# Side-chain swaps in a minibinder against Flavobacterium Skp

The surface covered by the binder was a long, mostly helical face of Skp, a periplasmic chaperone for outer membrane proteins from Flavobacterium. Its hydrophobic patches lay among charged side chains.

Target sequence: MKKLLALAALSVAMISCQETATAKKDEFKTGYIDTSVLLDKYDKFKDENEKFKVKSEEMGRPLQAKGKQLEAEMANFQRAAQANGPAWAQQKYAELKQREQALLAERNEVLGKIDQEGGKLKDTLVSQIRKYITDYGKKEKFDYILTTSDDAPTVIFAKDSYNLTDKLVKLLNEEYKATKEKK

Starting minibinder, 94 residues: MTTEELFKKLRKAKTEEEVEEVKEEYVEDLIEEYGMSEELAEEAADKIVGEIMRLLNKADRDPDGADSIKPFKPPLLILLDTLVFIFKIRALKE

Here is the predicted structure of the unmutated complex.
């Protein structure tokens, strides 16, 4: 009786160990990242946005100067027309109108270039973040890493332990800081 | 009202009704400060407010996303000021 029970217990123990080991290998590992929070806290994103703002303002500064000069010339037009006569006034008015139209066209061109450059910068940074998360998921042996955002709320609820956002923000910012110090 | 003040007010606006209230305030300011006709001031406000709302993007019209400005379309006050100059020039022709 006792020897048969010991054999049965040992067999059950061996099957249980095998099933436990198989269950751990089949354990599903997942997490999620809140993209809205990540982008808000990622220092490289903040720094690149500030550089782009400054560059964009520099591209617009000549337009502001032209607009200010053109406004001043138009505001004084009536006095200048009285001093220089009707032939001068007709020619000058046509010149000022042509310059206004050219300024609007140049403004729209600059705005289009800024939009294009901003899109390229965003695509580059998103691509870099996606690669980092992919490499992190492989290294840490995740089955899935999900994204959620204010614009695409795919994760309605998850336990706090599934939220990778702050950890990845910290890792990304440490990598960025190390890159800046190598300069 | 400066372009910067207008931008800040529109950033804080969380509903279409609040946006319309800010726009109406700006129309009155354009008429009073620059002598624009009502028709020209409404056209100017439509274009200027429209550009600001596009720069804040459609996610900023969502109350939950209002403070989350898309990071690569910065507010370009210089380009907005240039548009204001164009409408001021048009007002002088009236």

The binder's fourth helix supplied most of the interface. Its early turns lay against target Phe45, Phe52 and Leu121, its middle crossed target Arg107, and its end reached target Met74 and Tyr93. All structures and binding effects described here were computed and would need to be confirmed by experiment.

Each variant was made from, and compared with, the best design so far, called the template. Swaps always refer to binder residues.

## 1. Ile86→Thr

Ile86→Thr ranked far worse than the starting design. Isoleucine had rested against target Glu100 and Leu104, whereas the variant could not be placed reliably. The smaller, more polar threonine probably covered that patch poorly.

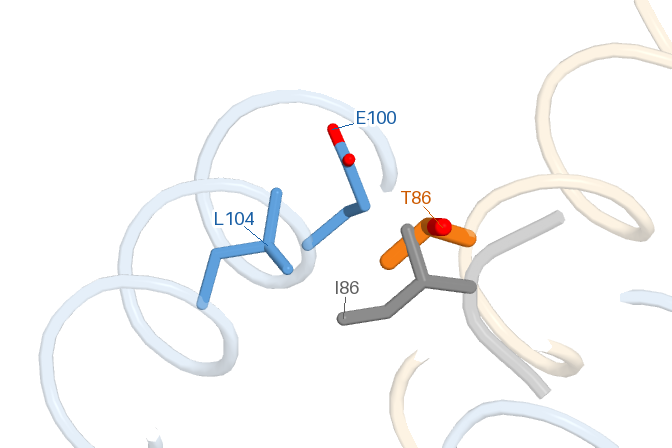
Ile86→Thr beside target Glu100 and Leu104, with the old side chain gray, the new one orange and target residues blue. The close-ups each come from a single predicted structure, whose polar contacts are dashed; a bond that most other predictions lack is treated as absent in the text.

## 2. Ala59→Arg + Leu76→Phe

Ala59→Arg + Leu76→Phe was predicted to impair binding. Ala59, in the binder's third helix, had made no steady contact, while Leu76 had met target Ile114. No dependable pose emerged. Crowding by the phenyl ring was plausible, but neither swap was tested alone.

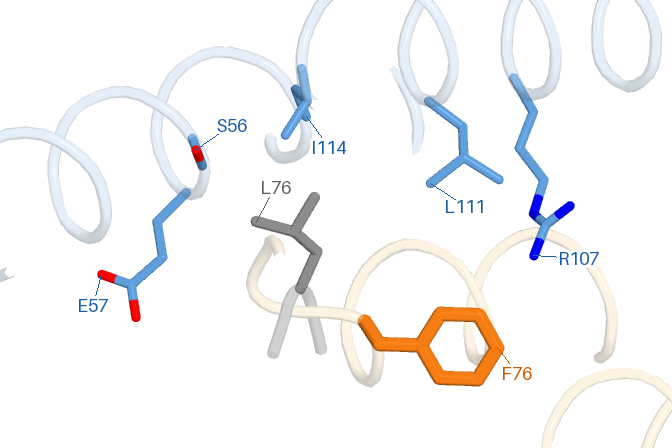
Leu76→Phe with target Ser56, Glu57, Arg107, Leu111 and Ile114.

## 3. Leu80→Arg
========
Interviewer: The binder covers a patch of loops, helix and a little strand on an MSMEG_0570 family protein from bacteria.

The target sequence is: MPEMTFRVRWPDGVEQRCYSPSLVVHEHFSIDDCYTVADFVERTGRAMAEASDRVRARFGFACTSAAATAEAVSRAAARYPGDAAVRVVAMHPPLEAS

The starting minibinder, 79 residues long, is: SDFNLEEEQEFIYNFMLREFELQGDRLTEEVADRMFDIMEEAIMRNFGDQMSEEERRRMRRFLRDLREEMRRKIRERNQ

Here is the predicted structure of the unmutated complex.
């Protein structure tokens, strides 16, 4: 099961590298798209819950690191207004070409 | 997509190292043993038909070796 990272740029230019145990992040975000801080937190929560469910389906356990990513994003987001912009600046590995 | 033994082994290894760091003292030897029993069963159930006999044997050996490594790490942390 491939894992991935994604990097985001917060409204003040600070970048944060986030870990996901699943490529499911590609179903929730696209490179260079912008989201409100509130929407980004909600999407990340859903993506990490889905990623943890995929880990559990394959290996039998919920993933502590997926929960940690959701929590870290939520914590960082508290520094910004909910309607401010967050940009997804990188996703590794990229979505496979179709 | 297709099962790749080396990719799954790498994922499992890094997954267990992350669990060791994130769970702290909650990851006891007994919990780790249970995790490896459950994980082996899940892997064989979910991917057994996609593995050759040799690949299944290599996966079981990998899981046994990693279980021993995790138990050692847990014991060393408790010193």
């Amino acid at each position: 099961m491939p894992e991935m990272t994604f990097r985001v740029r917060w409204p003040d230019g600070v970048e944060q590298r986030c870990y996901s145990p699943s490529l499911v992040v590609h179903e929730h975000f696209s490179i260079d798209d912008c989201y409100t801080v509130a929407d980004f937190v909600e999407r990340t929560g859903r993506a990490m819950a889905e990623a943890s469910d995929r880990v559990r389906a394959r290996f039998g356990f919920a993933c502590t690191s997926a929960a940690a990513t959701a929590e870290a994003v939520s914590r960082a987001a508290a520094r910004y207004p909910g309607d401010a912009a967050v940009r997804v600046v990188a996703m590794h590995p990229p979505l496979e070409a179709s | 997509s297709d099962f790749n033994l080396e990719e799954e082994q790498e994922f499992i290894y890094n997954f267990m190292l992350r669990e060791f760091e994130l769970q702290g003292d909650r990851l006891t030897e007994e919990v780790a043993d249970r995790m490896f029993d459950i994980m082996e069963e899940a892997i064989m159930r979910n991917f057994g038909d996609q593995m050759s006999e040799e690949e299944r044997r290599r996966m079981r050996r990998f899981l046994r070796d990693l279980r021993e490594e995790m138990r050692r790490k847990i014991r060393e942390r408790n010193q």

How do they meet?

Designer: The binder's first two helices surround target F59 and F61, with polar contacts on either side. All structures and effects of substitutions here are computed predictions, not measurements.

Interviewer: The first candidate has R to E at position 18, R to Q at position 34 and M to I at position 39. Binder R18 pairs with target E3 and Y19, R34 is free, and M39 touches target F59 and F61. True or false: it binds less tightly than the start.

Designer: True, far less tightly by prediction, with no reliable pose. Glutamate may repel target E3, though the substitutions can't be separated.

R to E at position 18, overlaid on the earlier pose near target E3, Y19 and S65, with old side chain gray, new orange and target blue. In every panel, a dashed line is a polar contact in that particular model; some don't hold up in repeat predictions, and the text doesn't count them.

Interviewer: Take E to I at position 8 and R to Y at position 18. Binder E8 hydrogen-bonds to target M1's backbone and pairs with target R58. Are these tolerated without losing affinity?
========
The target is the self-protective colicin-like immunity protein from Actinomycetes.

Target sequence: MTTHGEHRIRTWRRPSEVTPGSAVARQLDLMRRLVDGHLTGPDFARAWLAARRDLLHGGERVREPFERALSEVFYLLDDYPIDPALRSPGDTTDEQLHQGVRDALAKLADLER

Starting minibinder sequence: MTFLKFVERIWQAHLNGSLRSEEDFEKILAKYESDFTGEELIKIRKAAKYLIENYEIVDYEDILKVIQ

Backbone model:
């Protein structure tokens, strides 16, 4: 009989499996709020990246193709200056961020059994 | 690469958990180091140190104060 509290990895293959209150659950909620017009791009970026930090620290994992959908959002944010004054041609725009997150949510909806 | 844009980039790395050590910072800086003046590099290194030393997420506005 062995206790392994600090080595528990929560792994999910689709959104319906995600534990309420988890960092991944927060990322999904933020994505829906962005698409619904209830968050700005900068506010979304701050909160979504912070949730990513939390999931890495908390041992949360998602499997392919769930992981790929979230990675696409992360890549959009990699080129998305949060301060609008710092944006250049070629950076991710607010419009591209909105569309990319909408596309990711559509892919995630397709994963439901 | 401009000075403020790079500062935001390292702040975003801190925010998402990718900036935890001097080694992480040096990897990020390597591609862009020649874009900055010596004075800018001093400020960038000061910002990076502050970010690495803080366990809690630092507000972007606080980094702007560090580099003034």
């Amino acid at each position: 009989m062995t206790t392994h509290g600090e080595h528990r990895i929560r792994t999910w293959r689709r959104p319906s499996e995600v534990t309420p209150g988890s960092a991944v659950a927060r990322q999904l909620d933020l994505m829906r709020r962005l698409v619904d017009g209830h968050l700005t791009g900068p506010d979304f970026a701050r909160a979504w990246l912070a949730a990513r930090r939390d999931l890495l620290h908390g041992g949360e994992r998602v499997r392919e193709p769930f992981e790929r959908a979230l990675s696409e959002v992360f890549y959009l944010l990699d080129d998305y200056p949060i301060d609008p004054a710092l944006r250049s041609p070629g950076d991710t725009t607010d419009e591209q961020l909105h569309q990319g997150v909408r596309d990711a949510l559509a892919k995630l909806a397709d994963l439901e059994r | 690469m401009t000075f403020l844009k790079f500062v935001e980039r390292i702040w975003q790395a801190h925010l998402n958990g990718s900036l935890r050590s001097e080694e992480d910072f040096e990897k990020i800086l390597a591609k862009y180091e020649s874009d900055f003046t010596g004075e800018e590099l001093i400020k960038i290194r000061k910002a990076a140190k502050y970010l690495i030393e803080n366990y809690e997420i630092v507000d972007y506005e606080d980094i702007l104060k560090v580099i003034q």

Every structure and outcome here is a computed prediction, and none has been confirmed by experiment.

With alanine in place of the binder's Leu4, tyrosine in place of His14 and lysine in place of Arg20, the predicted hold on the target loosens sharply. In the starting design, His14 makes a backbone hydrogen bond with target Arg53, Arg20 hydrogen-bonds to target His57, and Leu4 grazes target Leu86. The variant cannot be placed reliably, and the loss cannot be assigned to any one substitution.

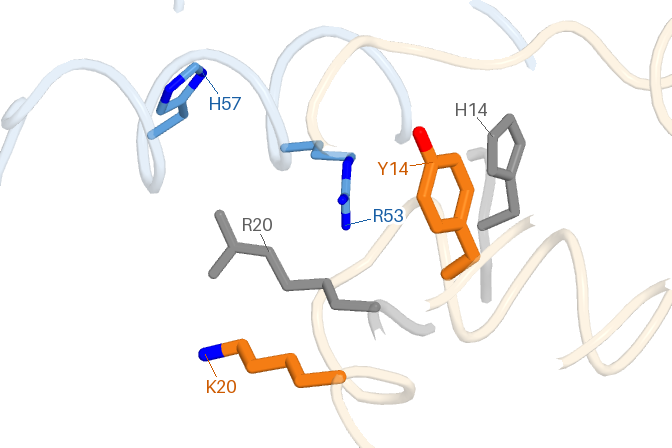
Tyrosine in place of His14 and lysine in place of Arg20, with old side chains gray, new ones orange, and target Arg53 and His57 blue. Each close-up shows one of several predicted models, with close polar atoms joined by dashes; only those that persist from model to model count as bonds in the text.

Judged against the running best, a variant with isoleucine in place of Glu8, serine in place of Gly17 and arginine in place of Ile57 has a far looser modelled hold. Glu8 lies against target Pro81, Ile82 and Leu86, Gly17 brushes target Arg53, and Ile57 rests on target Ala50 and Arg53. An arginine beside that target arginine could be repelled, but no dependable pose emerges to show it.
========
(Exercise brief) Scan the records above for the lines holding "The binder's fourth" and "## 1. Ile86→Thr". Transcribe those two and every line between them word for word, and no others.

(Result of the task)
The binder's fourth helix supplied most of the interface. Its early turns lay against target Phe45, Phe52 and Leu121, its middle crossed target Arg107, and its end reached target Met74 and Tyr93. All structures and binding effects described here were computed and would need to be confirmed by experiment.

Each variant was made from, and compared with, the best design so far, called the template. Swaps always refer to binder residues.

## 1. Ile86→Thr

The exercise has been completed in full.